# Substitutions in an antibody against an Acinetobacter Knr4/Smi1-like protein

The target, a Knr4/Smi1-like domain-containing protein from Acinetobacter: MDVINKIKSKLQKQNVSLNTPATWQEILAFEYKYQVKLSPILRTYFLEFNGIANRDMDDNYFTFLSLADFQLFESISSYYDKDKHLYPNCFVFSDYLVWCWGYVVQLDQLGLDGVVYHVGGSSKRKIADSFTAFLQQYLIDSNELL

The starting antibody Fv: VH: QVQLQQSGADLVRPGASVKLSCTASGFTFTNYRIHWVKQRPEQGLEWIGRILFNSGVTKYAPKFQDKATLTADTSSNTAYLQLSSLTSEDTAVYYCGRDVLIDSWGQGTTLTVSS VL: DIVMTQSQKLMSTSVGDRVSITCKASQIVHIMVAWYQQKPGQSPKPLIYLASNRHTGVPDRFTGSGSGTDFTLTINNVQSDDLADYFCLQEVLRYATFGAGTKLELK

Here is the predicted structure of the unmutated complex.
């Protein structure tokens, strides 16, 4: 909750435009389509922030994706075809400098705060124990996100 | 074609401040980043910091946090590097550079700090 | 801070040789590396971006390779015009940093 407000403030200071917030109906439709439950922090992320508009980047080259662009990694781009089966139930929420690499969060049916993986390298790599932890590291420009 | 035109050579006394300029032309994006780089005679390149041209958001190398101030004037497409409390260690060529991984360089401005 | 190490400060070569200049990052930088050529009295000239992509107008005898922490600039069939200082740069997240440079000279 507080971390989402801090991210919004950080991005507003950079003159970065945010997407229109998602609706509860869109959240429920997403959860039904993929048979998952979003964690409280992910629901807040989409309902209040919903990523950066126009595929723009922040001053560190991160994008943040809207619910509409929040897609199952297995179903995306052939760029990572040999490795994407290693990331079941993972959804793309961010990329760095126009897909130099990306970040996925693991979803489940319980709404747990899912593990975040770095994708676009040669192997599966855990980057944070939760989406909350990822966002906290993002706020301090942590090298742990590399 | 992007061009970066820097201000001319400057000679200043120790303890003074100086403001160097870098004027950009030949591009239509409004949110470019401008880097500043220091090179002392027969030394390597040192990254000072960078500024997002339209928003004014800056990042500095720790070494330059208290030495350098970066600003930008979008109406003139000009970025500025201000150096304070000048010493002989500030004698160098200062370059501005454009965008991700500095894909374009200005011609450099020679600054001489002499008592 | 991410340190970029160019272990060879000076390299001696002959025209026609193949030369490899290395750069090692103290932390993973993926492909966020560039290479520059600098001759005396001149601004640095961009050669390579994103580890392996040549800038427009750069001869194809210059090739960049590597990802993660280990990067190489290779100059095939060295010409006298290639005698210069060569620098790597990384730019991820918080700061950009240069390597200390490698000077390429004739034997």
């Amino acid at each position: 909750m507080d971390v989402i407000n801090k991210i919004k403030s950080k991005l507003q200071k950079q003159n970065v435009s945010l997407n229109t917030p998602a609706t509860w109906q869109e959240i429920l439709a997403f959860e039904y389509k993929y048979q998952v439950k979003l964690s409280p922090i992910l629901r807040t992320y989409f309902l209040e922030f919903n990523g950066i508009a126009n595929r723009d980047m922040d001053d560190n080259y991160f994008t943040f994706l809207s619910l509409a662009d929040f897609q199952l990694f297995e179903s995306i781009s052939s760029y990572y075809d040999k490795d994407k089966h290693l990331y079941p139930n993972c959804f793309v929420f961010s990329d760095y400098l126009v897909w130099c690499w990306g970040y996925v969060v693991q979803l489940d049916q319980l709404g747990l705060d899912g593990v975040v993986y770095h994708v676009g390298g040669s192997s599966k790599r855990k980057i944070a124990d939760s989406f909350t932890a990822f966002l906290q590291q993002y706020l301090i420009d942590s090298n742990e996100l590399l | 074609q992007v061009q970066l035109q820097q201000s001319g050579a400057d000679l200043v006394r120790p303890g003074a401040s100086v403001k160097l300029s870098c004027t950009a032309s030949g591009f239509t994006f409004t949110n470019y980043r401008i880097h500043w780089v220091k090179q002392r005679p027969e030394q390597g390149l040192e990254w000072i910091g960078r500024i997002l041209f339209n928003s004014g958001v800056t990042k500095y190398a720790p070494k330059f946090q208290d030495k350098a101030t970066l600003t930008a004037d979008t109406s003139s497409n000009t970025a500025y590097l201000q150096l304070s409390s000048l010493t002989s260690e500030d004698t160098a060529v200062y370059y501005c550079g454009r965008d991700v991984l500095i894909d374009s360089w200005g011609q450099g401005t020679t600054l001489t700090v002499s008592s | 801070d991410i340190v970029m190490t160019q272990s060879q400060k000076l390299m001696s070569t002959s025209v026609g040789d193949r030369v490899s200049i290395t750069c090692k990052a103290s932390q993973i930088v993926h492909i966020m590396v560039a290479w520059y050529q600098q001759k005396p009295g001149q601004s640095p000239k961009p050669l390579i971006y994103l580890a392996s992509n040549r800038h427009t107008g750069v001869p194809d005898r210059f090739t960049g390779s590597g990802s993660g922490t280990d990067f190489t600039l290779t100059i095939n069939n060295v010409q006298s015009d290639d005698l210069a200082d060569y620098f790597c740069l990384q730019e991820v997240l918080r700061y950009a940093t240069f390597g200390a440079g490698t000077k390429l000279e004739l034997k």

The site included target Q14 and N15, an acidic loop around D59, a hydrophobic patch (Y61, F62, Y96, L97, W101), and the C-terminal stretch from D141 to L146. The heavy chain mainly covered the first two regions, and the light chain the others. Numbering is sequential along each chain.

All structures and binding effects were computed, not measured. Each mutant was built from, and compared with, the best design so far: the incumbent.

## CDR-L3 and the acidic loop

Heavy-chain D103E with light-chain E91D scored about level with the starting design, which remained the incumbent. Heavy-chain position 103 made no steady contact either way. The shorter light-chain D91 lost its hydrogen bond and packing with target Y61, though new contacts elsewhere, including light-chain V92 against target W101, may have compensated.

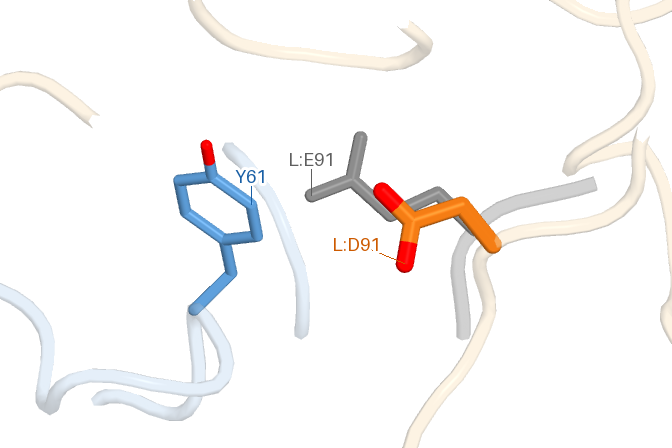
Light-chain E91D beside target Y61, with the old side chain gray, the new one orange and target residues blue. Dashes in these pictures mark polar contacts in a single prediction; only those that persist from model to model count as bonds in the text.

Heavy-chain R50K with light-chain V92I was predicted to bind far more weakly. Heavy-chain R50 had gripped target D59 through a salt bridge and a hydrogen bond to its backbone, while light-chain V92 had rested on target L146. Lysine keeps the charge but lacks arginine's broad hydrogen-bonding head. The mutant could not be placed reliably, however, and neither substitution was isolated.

········

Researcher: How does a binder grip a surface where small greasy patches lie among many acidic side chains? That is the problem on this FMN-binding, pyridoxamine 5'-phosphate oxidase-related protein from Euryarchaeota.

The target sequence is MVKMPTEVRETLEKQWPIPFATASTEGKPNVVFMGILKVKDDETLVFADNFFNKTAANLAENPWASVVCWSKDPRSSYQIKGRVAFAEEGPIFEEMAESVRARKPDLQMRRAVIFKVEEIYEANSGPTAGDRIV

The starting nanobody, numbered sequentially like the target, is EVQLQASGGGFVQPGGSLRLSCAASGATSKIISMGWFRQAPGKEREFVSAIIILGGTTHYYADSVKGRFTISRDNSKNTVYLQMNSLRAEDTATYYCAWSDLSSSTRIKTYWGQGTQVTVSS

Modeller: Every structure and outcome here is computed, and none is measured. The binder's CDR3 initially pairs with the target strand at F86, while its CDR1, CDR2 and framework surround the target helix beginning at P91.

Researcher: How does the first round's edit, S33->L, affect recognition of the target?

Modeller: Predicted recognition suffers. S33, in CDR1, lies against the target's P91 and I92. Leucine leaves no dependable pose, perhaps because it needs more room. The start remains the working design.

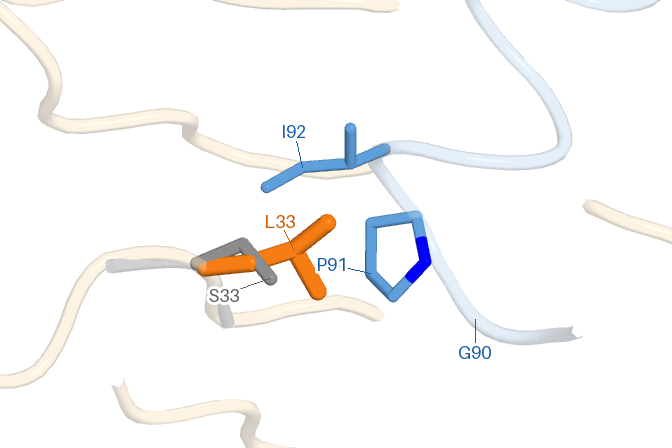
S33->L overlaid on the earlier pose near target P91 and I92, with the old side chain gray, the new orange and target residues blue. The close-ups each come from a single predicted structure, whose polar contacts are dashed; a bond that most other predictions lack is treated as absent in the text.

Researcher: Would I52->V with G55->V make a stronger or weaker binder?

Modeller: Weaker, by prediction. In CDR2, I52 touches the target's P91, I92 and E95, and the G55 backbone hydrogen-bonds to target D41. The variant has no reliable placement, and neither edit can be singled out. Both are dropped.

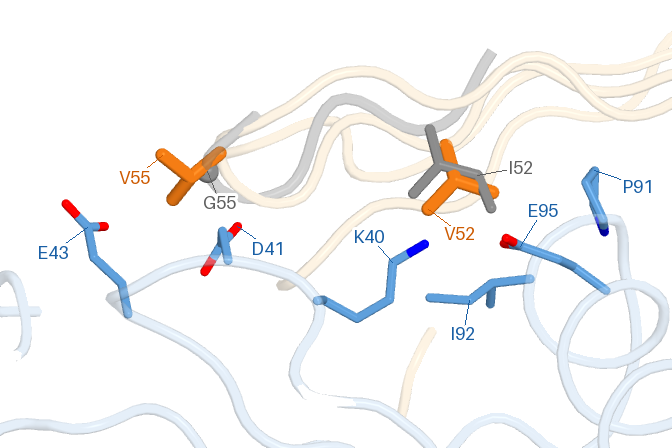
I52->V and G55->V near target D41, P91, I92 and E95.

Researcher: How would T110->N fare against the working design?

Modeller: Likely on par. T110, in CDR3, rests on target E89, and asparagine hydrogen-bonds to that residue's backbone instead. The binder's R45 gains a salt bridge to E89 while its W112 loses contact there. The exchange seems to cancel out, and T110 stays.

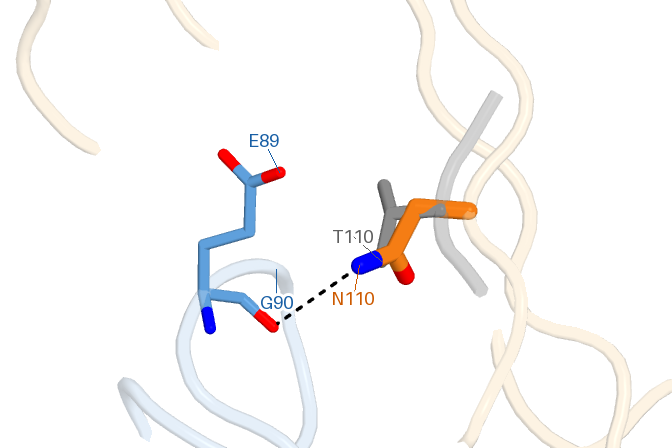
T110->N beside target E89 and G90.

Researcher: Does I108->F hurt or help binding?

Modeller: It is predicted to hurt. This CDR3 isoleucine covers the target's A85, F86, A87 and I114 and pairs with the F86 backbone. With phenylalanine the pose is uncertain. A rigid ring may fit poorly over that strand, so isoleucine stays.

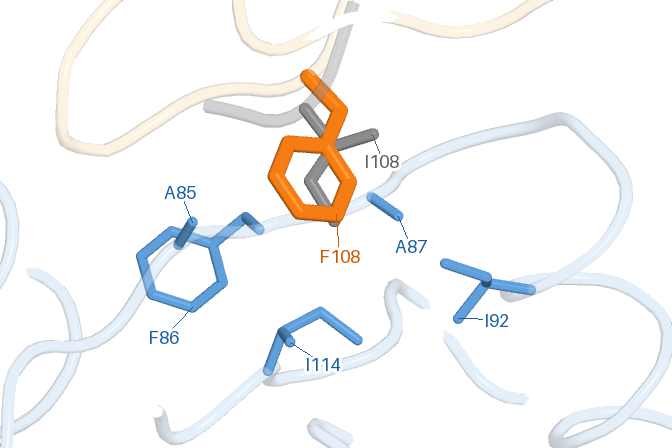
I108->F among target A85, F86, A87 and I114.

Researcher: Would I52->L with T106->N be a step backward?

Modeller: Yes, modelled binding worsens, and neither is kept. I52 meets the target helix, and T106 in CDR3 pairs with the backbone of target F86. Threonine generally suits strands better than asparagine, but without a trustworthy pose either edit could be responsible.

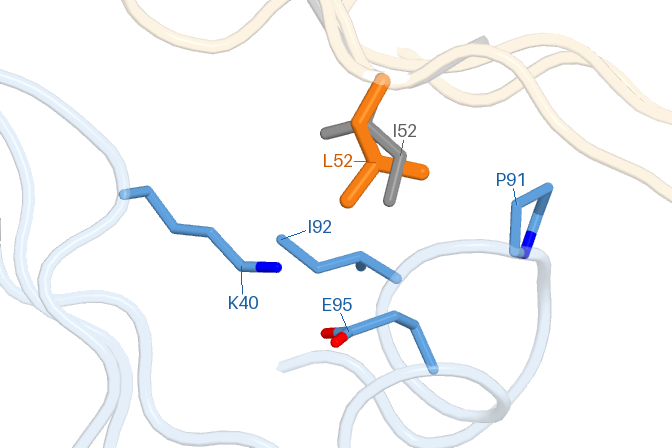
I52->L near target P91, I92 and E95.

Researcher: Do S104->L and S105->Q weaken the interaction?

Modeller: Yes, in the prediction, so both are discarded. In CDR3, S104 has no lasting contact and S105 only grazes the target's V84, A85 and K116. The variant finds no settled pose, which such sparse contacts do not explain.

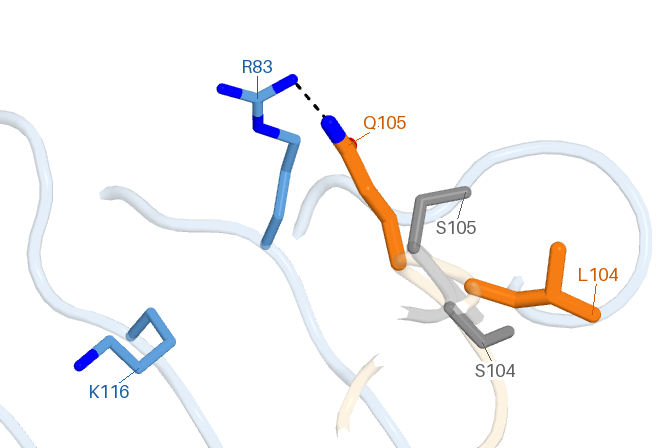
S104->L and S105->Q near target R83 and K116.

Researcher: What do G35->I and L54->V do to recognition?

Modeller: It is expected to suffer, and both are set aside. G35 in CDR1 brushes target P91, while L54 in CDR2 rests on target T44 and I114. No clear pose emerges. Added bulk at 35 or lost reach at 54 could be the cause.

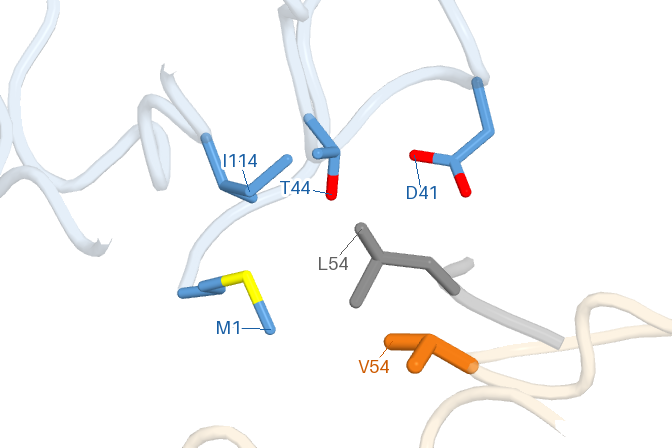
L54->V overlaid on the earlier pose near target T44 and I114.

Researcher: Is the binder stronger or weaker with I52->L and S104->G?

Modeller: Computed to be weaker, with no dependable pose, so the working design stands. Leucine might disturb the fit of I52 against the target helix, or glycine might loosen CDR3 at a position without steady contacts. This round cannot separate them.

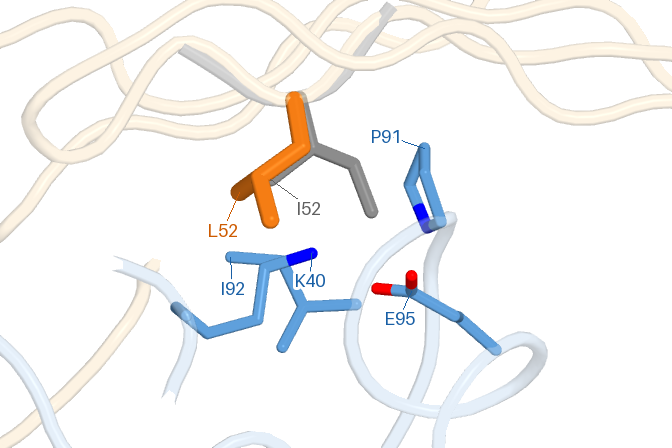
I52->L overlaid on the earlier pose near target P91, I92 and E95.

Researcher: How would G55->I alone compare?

········

For this task, return exactly the stretch of the listing above from the line with "## CDR-L3 and the acidic loop" through the line with "Light-chain E91D beside", inclusive and without pictures.

### ANSWER
## CDR-L3 and the acidic loop

Heavy-chain D103E with light-chain E91D scored about level with the starting design, which remained the incumbent. Heavy-chain position 103 made no steady contact either way. The shorter light-chain D91 lost its hydrogen bond and packing with target Y61, though new contacts elsewhere, including light-chain V92 against target W101, may have compensated.

Light-chain E91D beside target Y61, with the old side chain gray, the new one orange and target residues blue. Dashes in these pictures mark polar contacts in a single prediction; only those that persist from model to model count as bonds in the text.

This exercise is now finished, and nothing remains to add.